**Brief:**
The required output is the stretch from the line containing "Scientist: What if" through the line containing "Colleague: The modelled" in the records below, unaltered and with no pictures.

*** Opening Raw data ***

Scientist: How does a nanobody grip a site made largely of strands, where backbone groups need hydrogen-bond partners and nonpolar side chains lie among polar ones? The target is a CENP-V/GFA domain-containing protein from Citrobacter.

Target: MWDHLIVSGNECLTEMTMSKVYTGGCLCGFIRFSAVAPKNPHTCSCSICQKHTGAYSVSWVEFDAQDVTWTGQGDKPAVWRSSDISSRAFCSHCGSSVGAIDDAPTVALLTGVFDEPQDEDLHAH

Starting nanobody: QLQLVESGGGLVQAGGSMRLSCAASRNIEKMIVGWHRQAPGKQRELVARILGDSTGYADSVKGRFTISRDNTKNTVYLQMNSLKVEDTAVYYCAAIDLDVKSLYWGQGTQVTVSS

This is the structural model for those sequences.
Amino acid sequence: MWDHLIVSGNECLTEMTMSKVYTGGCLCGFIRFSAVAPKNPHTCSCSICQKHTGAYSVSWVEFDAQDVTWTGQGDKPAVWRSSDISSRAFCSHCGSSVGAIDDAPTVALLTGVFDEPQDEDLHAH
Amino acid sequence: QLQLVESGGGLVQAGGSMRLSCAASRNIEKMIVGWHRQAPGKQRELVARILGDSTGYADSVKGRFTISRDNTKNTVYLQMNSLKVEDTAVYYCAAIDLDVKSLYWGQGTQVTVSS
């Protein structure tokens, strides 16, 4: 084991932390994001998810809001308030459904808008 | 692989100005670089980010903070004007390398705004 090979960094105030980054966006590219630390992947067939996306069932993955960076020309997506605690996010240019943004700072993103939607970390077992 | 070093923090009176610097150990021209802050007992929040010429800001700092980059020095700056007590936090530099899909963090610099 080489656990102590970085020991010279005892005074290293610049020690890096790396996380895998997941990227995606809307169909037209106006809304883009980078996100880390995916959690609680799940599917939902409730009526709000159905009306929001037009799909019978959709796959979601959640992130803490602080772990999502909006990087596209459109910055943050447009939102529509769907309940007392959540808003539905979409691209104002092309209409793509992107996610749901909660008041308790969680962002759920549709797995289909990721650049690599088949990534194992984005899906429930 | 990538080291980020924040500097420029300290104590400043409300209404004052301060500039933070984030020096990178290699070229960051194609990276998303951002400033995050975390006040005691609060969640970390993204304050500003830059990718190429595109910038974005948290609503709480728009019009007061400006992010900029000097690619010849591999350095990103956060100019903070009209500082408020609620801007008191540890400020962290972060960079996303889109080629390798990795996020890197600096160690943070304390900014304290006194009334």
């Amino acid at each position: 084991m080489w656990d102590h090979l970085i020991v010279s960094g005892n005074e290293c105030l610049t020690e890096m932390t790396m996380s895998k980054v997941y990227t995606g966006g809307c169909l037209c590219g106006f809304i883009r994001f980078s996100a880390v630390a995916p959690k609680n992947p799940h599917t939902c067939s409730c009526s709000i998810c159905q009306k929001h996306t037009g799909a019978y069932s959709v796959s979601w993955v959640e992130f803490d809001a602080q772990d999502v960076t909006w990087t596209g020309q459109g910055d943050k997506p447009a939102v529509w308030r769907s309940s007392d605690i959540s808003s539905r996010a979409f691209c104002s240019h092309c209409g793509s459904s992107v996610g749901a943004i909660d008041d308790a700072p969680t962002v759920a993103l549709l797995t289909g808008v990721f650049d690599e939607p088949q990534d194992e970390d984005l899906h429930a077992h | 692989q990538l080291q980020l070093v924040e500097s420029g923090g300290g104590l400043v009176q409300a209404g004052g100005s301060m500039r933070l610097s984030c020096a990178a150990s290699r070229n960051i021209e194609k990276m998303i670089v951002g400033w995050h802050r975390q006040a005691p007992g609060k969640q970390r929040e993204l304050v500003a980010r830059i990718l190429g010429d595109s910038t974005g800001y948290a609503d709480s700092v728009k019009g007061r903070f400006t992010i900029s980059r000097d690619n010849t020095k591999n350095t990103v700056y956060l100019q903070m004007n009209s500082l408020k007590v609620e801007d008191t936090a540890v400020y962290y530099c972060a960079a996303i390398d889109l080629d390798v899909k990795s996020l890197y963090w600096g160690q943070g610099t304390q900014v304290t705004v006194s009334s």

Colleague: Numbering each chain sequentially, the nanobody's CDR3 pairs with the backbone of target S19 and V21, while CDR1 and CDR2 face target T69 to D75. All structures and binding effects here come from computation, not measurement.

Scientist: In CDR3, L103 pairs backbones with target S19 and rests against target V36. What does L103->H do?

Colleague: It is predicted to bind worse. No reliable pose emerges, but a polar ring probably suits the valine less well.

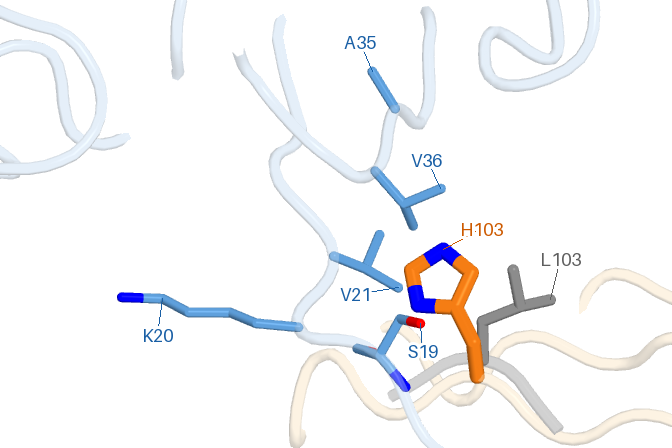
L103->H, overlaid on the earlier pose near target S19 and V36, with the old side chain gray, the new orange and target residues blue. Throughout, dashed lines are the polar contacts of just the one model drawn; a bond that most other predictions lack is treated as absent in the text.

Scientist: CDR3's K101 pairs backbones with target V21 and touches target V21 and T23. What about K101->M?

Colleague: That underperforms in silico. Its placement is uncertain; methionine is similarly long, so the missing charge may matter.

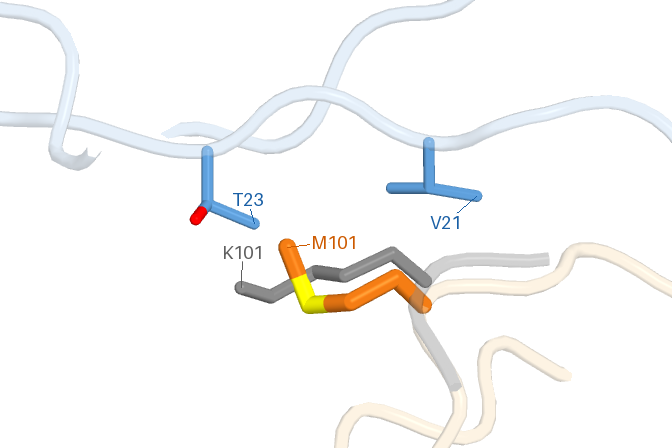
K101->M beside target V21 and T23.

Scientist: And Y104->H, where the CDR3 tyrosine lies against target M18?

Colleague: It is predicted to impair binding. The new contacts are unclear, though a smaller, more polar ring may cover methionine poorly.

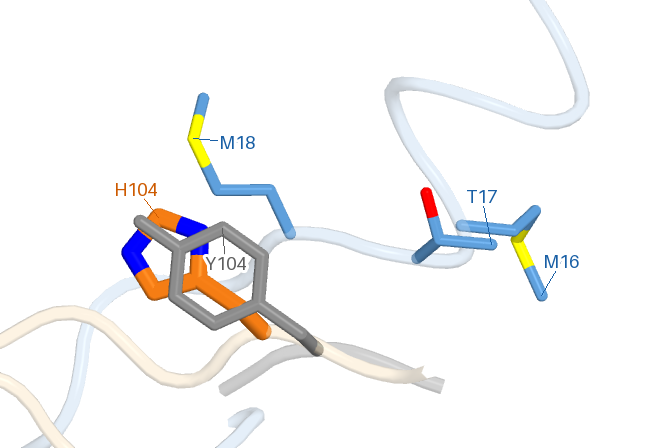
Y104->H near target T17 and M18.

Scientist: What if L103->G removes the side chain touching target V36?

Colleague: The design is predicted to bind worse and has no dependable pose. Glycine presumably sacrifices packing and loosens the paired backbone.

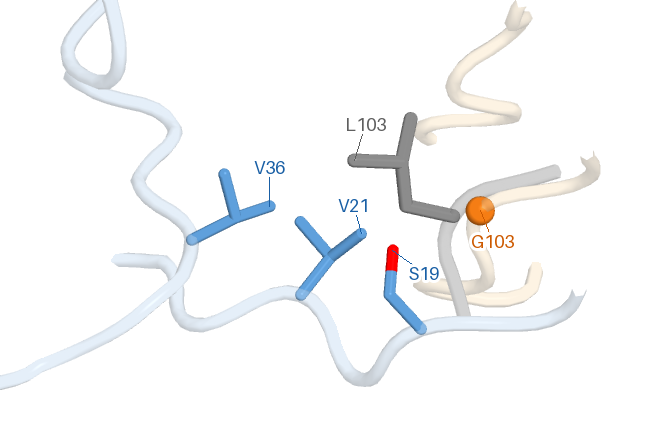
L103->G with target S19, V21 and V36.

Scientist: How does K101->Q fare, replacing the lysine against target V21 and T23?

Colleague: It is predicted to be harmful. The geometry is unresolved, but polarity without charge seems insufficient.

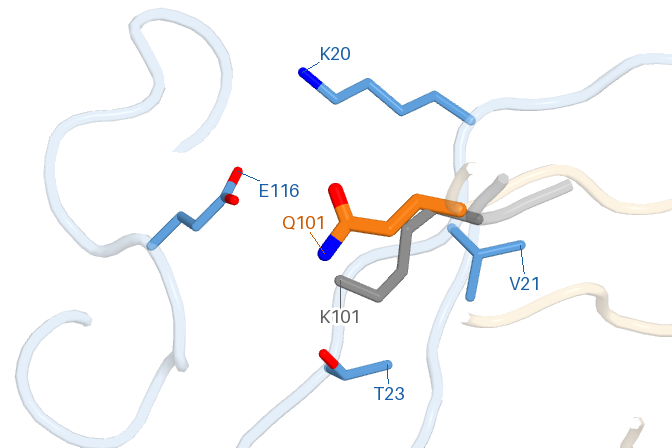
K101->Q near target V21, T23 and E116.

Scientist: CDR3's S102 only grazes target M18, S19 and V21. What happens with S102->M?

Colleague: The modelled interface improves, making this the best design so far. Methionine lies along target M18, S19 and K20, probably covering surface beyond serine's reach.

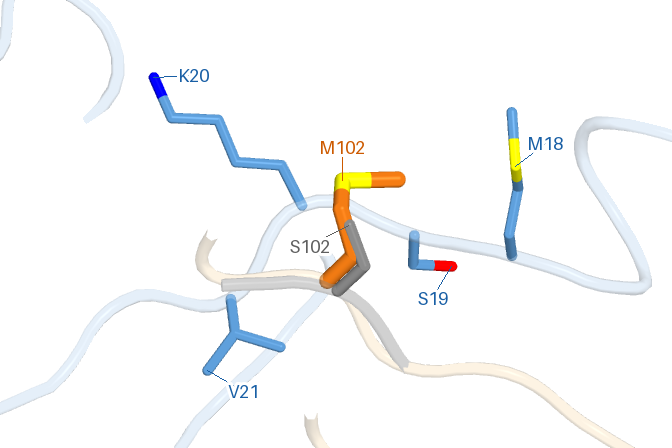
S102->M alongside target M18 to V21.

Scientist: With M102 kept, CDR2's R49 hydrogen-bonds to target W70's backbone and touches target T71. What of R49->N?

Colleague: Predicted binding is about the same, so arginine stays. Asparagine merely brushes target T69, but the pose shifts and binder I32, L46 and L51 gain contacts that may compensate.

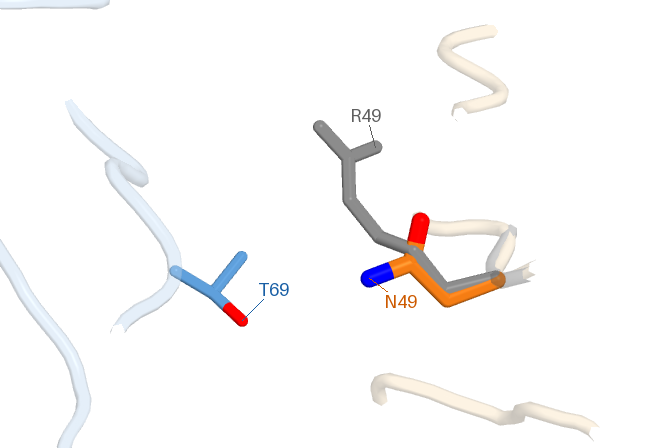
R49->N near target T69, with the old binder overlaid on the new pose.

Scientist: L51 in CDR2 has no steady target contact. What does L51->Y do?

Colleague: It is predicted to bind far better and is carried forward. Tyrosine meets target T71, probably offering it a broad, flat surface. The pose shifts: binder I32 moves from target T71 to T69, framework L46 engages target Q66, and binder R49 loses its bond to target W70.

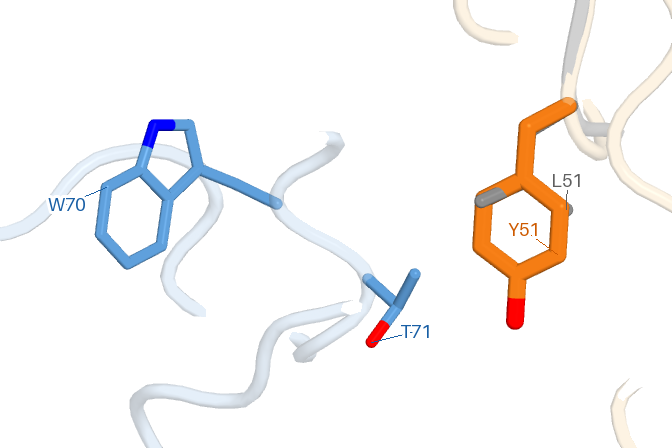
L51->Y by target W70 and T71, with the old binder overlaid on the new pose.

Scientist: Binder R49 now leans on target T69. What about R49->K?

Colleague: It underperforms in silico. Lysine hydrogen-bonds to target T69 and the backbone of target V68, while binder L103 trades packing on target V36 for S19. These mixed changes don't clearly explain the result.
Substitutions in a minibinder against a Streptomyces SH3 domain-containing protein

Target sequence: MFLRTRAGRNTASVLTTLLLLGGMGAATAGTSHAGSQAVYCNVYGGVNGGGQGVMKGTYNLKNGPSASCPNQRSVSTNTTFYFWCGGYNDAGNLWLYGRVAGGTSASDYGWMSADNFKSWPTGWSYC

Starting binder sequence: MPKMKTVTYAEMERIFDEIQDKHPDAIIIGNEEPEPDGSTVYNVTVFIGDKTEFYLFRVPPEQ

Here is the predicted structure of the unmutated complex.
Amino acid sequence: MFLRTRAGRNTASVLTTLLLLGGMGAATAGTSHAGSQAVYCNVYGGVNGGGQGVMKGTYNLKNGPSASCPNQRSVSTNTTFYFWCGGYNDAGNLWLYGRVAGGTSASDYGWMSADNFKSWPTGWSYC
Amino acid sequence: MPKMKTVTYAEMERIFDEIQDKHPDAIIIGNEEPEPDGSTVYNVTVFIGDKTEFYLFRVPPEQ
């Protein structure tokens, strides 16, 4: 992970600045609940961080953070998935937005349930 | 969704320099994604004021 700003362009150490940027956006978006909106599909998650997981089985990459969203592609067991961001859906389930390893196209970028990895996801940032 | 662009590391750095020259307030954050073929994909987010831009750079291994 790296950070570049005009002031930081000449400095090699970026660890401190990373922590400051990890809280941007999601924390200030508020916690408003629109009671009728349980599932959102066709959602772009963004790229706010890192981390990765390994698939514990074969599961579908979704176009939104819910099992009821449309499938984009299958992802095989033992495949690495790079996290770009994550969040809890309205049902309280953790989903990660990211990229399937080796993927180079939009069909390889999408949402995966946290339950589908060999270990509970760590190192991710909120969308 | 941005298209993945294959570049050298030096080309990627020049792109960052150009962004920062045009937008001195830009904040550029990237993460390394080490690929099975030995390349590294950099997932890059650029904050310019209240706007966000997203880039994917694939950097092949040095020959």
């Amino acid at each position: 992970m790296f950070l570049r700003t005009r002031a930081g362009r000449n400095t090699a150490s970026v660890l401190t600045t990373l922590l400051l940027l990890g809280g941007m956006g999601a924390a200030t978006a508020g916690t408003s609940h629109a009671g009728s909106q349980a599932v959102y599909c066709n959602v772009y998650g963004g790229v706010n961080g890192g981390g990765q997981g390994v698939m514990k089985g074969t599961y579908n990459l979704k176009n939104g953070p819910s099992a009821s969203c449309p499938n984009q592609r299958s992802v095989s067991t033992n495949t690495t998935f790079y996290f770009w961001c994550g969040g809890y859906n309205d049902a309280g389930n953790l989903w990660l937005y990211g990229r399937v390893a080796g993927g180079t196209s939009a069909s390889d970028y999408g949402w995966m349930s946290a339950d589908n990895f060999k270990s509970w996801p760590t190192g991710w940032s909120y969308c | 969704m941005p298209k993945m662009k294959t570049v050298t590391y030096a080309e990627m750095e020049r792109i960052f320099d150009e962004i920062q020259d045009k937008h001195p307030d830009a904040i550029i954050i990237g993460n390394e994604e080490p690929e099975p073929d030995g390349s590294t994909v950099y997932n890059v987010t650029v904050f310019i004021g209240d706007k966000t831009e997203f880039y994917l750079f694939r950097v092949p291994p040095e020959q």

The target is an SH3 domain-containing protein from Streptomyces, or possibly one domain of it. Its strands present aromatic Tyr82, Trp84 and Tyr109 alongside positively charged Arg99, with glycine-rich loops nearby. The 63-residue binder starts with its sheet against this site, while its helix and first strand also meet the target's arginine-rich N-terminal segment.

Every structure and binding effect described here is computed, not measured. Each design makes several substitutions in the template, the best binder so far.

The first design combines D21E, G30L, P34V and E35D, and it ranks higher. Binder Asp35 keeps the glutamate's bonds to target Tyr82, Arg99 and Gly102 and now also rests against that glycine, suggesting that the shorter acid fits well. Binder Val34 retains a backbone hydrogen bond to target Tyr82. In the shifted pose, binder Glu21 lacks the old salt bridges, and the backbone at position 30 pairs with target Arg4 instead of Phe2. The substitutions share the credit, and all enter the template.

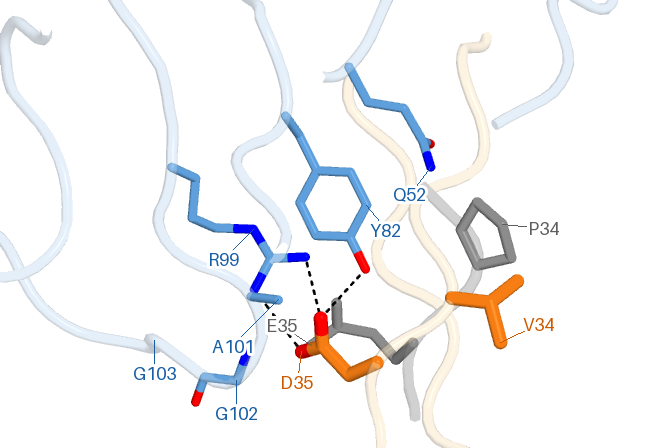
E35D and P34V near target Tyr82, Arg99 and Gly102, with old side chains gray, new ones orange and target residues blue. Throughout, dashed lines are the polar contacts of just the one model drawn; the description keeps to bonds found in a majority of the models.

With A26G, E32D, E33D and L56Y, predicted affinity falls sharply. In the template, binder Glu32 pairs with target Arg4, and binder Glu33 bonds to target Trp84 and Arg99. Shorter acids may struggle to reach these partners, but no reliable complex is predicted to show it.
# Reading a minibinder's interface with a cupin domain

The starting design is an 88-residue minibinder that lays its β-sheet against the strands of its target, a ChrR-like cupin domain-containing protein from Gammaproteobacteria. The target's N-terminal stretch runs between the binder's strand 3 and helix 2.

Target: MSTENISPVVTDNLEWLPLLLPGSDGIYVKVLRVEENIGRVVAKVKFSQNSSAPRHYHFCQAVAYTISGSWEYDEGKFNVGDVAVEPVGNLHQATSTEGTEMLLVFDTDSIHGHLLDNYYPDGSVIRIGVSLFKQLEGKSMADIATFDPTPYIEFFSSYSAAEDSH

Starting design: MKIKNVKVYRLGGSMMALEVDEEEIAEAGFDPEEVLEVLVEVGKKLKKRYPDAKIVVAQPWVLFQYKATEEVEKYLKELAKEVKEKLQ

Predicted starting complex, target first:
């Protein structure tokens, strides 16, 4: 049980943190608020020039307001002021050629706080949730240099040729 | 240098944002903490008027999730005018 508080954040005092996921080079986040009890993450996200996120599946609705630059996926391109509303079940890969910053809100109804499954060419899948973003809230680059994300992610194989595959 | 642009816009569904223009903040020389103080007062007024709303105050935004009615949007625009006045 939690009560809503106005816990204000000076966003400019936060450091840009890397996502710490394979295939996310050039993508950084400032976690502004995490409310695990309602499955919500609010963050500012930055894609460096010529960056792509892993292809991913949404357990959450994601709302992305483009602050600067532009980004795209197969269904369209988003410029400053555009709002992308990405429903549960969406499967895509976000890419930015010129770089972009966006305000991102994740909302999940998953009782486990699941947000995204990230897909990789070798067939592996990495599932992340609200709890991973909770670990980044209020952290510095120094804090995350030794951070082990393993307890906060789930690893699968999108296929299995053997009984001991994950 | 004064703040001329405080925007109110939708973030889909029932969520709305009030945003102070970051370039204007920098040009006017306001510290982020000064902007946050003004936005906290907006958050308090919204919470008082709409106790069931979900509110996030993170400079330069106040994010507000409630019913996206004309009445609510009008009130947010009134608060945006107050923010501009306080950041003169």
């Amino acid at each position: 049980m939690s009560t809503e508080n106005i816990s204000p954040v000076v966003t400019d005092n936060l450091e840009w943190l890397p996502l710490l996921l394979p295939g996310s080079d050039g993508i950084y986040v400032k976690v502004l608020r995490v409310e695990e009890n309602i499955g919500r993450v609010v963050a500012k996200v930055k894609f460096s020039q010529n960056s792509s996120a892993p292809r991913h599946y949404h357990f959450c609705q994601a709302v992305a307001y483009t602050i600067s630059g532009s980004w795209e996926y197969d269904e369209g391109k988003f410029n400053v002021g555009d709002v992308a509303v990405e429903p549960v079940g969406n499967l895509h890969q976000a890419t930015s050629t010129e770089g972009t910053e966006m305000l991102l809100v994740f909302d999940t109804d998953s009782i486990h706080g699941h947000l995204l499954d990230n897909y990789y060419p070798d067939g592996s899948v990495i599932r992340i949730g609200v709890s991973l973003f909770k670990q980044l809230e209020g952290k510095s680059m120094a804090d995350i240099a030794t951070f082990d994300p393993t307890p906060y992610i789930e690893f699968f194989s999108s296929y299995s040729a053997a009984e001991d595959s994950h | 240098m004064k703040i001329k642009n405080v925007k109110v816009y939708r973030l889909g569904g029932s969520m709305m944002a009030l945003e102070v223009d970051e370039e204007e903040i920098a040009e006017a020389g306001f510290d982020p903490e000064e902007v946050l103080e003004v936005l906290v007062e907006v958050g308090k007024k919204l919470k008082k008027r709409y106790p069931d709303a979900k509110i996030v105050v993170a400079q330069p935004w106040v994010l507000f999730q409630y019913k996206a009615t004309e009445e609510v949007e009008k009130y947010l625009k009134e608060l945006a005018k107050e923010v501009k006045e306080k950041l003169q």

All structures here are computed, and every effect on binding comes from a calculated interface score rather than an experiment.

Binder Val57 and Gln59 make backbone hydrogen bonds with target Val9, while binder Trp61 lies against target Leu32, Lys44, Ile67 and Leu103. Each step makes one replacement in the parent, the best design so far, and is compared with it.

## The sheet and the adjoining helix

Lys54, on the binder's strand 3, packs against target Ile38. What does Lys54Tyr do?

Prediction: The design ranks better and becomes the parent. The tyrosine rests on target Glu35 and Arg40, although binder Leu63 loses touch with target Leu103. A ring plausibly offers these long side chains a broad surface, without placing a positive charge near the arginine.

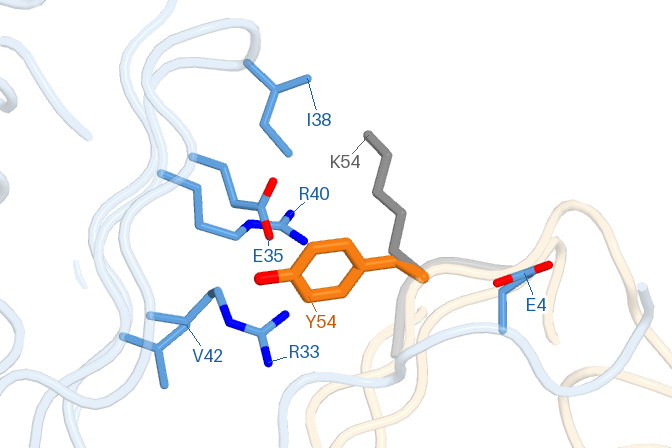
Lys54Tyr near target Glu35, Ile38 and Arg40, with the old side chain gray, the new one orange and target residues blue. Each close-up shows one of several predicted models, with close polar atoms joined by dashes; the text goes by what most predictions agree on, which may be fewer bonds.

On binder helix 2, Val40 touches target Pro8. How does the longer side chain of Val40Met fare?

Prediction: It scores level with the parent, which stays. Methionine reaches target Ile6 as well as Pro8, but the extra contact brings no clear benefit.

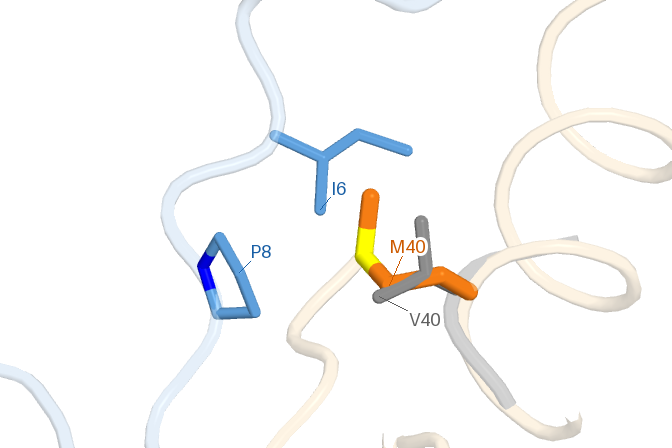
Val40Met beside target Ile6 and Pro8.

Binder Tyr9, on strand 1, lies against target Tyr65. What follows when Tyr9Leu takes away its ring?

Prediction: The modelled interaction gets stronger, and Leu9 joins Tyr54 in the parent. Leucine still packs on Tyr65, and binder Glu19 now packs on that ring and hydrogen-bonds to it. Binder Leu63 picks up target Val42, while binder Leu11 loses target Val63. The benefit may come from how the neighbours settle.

*** Closing Raw data ***

**Written response:**
Scientist: What if L103->G removes the side chain touching target V36?

Colleague: The design is predicted to bind worse and has no dependable pose. Glycine presumably sacrifices packing and loosens the paired backbone.

L103->G with target S19, V21 and V36.

Scientist: How does K101->Q fare, replacing the lysine against target V21 and T23?

Colleague: It is predicted to be harmful. The geometry is unresolved, but polarity without charge seems insufficient.

K101->Q near target V21, T23 and E116.

Scientist: CDR3's S102 only grazes target M18, S19 and V21. What happens with S102->M?

Colleague: The modelled interface improves, making this the best design so far. Methionine lies along target M18, S19 and K20, probably covering surface beyond serine's reach.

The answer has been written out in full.